Never Too Late!
any resemblance to anyone real or imaginary is mere bad luck
we are all lying in the gutter, but some of us are trying to get up
30.5.06
The cold North
Finland finally have win the Eurovision song contest with Lordi's Hard Rock Hallelujah (awfully lo-res video of their performance), threatening unbelievers with a day of rockening. After 51 years of really trying. After countless national-inferiority-complex-aggravating zero, more nil-scores than every other competing nation combined (don't quote that last statistic in any context demanding an accurate reference; it is merely a well-educated guess).
But there is other interesting stuff to come out of Finland lately, too.
This is the third week of the Helsingin Sanomat (Helsinki News, Finland's largest circulation broadsheet newspaper) reality videoblog competition: "Sinustako matkaopas - Could you be a travel guide?" (Note the laconic succinctness of the language.)

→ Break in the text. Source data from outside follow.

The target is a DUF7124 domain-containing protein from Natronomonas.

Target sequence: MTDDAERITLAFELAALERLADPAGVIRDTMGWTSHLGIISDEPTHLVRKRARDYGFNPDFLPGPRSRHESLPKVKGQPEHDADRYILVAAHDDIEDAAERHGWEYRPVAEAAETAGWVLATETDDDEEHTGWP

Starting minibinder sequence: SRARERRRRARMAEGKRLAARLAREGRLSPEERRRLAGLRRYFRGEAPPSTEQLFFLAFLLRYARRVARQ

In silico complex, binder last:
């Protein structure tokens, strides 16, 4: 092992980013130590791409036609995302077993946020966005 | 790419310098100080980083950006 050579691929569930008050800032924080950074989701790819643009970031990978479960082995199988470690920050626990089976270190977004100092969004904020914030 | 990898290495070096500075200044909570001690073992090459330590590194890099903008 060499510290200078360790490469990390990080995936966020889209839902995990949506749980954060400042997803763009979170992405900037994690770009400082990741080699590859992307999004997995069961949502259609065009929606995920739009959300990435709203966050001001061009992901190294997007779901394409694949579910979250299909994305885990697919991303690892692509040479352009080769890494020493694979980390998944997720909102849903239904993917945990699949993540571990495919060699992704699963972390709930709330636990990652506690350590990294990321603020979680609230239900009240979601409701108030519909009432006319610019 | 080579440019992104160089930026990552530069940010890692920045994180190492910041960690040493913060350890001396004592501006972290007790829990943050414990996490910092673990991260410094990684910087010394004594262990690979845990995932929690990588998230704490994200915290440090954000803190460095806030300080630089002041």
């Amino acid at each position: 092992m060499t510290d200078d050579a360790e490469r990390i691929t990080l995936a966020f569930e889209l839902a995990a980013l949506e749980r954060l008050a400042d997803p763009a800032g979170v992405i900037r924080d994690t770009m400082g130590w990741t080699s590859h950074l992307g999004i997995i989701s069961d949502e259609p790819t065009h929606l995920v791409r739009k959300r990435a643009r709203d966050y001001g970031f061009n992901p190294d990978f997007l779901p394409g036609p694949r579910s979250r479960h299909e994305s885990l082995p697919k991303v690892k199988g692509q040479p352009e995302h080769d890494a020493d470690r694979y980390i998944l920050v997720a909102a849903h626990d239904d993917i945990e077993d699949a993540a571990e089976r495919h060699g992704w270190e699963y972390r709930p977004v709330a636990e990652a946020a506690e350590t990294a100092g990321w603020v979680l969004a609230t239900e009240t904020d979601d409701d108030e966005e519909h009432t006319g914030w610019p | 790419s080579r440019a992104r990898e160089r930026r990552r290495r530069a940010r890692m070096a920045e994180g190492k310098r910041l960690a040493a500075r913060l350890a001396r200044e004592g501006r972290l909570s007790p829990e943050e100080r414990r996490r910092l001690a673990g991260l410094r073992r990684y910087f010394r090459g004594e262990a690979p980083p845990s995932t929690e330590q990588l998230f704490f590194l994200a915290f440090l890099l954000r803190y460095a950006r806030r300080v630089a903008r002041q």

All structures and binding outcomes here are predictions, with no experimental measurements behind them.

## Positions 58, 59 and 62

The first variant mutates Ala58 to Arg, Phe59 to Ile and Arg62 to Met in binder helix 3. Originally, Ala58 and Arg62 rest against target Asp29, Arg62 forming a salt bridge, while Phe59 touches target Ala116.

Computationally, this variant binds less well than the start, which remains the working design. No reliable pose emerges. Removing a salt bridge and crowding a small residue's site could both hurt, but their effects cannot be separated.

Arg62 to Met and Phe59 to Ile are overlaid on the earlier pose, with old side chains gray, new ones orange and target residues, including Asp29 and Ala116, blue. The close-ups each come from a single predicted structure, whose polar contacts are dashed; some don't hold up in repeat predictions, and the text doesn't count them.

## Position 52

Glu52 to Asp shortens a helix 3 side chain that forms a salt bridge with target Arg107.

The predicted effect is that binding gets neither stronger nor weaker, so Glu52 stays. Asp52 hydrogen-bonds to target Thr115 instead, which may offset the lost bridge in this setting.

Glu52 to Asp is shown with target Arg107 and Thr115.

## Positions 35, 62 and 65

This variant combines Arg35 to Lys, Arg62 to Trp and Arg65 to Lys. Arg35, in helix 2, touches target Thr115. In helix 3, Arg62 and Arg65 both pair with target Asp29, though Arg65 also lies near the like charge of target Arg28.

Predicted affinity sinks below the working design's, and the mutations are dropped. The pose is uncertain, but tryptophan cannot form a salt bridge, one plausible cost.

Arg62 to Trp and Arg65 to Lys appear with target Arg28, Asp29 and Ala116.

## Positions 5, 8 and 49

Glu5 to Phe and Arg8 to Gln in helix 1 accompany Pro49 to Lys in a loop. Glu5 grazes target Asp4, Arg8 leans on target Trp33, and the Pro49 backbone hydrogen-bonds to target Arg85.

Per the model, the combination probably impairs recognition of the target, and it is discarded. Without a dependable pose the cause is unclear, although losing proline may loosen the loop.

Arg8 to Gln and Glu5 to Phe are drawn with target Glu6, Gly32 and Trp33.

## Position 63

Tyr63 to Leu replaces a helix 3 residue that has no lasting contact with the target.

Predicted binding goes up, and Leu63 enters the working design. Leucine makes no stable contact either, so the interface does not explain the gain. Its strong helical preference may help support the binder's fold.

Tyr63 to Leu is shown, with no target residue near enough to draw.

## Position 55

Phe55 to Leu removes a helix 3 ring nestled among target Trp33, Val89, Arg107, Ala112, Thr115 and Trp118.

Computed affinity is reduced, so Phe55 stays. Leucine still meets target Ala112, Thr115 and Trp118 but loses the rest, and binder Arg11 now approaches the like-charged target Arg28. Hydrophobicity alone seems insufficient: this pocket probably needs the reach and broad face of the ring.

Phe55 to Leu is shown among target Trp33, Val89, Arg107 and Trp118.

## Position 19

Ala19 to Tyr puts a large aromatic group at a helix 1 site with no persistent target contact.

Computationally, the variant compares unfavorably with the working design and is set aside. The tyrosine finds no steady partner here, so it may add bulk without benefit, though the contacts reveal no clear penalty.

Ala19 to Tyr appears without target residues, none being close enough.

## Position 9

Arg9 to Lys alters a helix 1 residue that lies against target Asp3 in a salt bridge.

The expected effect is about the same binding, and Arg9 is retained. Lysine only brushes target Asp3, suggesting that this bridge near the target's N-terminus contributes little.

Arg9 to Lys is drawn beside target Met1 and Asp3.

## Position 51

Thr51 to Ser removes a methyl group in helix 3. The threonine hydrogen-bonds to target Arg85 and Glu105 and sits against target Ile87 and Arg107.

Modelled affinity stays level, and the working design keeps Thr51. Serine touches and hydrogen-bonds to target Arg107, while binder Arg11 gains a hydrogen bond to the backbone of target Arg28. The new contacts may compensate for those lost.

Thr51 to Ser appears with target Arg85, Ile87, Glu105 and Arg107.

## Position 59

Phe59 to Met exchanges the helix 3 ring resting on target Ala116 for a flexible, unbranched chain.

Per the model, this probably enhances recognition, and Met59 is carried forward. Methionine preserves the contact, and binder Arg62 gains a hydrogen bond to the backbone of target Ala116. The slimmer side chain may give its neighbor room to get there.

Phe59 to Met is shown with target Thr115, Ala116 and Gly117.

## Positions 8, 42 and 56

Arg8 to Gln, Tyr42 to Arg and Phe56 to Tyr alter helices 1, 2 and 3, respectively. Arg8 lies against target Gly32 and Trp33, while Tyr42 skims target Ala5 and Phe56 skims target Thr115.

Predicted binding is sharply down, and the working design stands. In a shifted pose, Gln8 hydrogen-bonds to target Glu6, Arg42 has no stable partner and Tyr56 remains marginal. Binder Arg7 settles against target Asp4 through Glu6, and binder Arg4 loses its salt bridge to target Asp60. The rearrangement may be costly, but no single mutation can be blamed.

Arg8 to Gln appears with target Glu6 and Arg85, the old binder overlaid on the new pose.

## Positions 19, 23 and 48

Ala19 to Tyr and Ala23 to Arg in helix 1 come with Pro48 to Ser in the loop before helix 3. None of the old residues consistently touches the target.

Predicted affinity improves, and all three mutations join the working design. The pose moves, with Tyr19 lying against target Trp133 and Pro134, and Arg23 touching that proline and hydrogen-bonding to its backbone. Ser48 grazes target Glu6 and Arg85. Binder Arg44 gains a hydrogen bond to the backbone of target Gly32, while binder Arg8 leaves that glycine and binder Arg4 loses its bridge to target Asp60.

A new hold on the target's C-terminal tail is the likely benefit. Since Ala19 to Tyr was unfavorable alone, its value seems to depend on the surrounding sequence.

The premise is as follows: take five couples, send them all for a weekend in a randomly chosen European city, they each produce short videos about the city and post them to the blogit.hs.fi website, people vote by text message to eliminate one couple each week. Please to check some of the videos out; a selection presented below. They stream without delay. Seamless web design. Finnish technology.

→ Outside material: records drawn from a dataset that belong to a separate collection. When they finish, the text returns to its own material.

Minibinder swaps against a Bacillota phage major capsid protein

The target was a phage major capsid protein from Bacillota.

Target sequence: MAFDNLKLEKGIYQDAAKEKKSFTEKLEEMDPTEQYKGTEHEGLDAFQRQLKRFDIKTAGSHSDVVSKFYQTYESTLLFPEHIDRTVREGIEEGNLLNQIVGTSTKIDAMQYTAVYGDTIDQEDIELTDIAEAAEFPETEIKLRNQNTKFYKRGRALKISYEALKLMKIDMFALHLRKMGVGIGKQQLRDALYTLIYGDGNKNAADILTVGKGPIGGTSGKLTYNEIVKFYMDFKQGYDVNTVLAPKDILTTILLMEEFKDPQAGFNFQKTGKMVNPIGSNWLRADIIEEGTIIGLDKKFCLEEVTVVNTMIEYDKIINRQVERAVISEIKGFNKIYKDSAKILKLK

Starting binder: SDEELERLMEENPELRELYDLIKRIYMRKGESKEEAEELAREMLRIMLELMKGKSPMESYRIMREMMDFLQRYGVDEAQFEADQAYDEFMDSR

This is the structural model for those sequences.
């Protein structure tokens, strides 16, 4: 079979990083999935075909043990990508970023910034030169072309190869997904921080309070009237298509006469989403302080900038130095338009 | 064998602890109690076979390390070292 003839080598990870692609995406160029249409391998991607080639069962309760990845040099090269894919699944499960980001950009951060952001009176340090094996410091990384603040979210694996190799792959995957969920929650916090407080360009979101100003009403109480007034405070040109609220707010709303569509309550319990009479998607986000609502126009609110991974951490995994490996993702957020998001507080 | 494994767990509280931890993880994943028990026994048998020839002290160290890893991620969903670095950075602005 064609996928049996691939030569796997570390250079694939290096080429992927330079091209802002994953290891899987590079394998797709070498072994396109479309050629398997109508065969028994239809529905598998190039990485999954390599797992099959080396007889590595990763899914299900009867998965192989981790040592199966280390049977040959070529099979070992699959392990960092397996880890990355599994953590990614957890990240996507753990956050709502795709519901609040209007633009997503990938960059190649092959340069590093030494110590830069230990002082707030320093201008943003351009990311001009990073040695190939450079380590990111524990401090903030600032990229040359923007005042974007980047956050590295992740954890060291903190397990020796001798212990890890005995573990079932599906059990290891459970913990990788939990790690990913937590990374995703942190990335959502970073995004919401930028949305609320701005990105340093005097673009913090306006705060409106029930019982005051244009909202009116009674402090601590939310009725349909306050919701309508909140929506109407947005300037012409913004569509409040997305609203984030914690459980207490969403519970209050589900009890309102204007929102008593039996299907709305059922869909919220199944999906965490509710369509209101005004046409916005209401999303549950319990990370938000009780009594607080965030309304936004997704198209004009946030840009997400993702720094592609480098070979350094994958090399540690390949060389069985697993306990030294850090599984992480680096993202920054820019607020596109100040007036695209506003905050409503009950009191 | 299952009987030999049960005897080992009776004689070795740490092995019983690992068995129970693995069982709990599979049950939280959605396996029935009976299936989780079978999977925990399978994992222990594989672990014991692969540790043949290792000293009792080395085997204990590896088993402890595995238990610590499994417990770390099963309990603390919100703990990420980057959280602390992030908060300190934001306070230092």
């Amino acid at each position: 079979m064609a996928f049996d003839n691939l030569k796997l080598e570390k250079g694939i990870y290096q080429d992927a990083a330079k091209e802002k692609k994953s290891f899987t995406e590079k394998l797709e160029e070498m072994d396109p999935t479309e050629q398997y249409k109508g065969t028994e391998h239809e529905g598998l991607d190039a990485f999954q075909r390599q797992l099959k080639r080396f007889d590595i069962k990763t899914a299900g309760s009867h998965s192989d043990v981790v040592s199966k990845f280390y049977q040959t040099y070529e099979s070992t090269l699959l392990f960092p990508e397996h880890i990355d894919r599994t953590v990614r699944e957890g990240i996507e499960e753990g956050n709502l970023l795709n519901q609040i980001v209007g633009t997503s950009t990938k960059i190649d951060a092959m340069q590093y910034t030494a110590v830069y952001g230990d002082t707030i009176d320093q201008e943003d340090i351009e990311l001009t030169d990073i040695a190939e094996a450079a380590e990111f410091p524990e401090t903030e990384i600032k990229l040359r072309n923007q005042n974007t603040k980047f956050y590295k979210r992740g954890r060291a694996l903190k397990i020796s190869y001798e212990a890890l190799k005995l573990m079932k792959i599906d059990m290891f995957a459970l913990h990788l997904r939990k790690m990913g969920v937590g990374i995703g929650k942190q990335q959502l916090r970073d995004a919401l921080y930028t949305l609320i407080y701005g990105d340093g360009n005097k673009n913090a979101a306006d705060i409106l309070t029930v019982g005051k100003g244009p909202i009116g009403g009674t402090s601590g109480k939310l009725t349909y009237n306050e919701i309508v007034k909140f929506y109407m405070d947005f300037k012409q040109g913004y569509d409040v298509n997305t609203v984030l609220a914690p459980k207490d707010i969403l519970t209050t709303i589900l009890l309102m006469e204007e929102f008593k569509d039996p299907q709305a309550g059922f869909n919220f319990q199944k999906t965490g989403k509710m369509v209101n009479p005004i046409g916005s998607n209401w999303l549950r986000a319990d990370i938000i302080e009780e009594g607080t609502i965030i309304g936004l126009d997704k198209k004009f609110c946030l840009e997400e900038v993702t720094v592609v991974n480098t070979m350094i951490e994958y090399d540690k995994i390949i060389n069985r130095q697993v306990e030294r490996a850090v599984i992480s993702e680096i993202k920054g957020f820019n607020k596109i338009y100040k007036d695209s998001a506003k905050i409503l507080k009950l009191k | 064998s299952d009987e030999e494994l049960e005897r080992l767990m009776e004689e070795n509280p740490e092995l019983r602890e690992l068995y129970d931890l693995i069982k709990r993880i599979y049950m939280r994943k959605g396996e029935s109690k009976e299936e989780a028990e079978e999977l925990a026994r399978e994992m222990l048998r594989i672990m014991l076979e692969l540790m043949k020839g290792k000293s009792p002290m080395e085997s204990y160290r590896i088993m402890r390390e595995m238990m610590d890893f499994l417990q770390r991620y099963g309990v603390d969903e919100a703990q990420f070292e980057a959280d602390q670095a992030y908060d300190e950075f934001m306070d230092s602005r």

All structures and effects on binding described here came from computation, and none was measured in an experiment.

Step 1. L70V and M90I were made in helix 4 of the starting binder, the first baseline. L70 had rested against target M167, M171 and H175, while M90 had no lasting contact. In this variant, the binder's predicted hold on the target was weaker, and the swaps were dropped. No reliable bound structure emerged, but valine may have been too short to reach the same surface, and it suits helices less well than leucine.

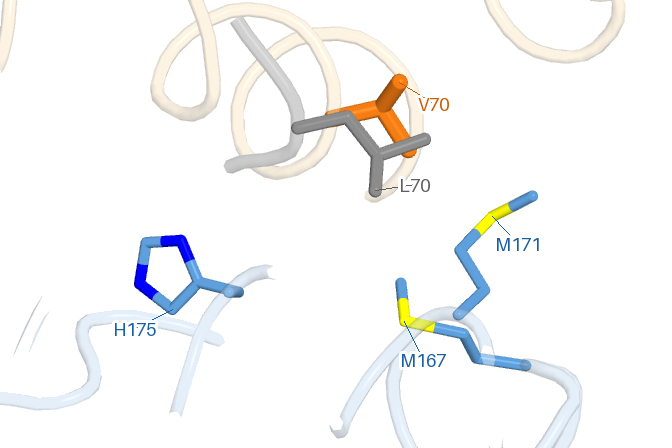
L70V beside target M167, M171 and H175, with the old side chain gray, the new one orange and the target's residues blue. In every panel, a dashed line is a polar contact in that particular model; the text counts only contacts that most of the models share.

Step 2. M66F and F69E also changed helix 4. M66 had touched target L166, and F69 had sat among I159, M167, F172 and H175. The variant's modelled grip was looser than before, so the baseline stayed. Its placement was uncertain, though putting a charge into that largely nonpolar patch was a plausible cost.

The videos, my inside source told me, are done on a Nokia N91 phone, one of which is given to each couple, which not only records video to its internal hard drive, but edits it too, ready for broadcast. Revolutionary. Finnish technology.
Why do we like this so much? The videoblog competition is, for a start, something rather innovative for a traditional print newspaper of record to be doing with their website. Nokia have regained their edge in the mobile phone market. And it's all so very Transmet.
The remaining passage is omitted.